If you see signs of aggression or anger then LEAVE. Love yourself enough to walk away from men who cannot handle your wonderful spirit. What you are going through is NOT your fault.

Men like that should never be allowed to walk the earth freely. The sick part is; There are so many women around you struggling with abusive men and you may not know it. So now more than ever, be sure to check in on our friends. I fear for those woman that do not have the opportunity to escape situations 10 times worse than mine.

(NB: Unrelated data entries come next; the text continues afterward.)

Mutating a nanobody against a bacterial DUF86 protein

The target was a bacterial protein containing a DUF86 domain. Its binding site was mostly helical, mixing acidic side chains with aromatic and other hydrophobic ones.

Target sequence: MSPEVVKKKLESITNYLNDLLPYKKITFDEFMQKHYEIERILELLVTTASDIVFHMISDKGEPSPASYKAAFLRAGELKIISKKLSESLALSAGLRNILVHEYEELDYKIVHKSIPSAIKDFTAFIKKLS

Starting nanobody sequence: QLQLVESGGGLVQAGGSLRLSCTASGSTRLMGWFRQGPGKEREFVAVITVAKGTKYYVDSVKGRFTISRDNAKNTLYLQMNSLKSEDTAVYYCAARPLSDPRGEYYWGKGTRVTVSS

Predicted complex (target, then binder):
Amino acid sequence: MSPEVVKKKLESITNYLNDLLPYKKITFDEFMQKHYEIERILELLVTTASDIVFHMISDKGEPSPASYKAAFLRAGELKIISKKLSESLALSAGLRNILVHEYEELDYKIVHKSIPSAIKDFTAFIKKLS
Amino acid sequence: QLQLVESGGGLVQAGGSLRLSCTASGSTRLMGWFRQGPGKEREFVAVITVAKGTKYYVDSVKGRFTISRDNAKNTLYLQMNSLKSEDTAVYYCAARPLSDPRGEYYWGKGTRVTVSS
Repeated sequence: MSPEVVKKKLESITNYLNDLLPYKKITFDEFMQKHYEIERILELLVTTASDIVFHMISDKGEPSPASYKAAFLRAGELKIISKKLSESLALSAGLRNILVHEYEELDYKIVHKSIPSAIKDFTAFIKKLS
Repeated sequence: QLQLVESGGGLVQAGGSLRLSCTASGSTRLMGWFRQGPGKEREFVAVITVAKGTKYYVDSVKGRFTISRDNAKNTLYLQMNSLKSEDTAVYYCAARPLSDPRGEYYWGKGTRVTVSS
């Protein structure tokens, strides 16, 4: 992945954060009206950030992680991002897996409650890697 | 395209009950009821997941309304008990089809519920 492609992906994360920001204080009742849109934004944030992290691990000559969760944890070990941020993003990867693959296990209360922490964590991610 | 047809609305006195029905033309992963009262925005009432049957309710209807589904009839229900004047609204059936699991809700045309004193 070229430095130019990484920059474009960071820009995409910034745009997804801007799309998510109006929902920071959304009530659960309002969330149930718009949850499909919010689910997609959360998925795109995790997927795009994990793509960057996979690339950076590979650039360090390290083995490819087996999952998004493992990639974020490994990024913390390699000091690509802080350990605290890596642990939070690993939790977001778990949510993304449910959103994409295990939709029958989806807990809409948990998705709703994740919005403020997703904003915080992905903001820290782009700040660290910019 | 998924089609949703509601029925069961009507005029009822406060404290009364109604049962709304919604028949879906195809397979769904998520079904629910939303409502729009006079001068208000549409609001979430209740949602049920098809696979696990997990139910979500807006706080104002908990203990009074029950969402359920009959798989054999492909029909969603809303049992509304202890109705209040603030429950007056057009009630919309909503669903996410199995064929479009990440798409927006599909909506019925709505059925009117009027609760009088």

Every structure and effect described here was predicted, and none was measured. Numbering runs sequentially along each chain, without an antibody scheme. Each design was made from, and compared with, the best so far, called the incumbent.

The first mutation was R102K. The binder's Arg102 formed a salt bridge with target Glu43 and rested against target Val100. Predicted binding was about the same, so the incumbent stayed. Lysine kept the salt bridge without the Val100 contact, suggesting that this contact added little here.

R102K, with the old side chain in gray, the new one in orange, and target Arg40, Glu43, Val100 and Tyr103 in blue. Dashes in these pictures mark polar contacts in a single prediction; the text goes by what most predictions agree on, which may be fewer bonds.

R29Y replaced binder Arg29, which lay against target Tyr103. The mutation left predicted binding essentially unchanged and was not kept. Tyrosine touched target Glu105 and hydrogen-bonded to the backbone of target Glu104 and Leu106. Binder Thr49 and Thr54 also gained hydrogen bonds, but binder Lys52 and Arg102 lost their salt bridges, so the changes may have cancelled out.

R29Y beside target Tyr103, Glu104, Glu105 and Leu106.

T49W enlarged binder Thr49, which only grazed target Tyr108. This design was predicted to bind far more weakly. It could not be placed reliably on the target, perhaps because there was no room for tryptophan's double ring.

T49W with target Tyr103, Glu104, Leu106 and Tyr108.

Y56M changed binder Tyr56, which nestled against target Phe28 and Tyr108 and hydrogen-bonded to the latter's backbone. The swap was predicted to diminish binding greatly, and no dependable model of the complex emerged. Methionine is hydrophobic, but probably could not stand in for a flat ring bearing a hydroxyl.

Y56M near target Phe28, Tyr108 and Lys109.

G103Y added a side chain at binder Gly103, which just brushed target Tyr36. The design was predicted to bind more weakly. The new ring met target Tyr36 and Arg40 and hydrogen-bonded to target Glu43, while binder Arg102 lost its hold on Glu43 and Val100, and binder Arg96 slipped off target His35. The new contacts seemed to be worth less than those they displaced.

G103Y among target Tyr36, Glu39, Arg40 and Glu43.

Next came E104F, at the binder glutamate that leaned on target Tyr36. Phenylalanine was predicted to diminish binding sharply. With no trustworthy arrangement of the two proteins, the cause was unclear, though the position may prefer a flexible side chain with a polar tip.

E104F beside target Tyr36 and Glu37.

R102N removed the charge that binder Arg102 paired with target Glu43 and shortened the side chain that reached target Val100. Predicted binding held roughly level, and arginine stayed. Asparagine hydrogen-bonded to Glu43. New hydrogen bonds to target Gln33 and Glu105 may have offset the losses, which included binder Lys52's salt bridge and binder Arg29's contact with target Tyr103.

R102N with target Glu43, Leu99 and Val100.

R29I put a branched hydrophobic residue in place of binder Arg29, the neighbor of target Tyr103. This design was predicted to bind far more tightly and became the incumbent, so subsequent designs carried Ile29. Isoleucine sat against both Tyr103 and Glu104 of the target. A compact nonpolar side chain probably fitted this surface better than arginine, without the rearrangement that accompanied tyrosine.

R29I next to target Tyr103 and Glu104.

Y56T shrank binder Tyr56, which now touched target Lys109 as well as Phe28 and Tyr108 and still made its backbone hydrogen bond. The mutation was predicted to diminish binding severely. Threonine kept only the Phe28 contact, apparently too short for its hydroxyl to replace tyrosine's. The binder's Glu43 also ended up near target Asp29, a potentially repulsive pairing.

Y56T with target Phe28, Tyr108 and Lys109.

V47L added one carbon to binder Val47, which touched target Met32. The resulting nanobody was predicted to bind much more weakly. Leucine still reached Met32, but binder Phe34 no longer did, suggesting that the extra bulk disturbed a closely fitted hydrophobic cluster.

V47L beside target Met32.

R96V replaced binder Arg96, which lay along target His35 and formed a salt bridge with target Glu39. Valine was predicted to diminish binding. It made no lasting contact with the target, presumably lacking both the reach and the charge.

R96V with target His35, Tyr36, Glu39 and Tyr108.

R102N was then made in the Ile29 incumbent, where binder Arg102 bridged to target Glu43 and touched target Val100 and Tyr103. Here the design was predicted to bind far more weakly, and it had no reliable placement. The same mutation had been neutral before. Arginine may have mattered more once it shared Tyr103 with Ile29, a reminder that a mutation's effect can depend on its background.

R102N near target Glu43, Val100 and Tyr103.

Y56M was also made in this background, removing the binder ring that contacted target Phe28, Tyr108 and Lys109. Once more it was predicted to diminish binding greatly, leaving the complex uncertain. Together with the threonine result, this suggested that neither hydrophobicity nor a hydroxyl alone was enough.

Although, he has caused me to experience severe anxiety and PTSD, he will not ruin me. Seeking therapy was one of my best decisions and I have grown to forgive myself and him for the pain he has caused. Through this, I have learned about how wonderfully beautiful I am and how courageous I am. I also realized how supportive my parents could be through such a hard healing process and am so thankful for them. I am so proud of myself from learning and growing through this situation. I am proud of myself for walking away from a situation that was so toxic.


To my ex-boyfriend,


Thank you for showing me how valuable I am. Thank you for showing me how extremely powerful I am. Thank you for helping me become an advocate for Domestic Violence reforms and spokesperson for ALL women that go through Domestic Abuse. Most importantly, thank you for showing me how strong I am. I also forgive you for stealing my bottle of wine I got in Paris, France.


Sincerely, Paigetailyn


“Statistics.” The National Domestic Violence Hotline, www.thehotline.org/resources/statistics/.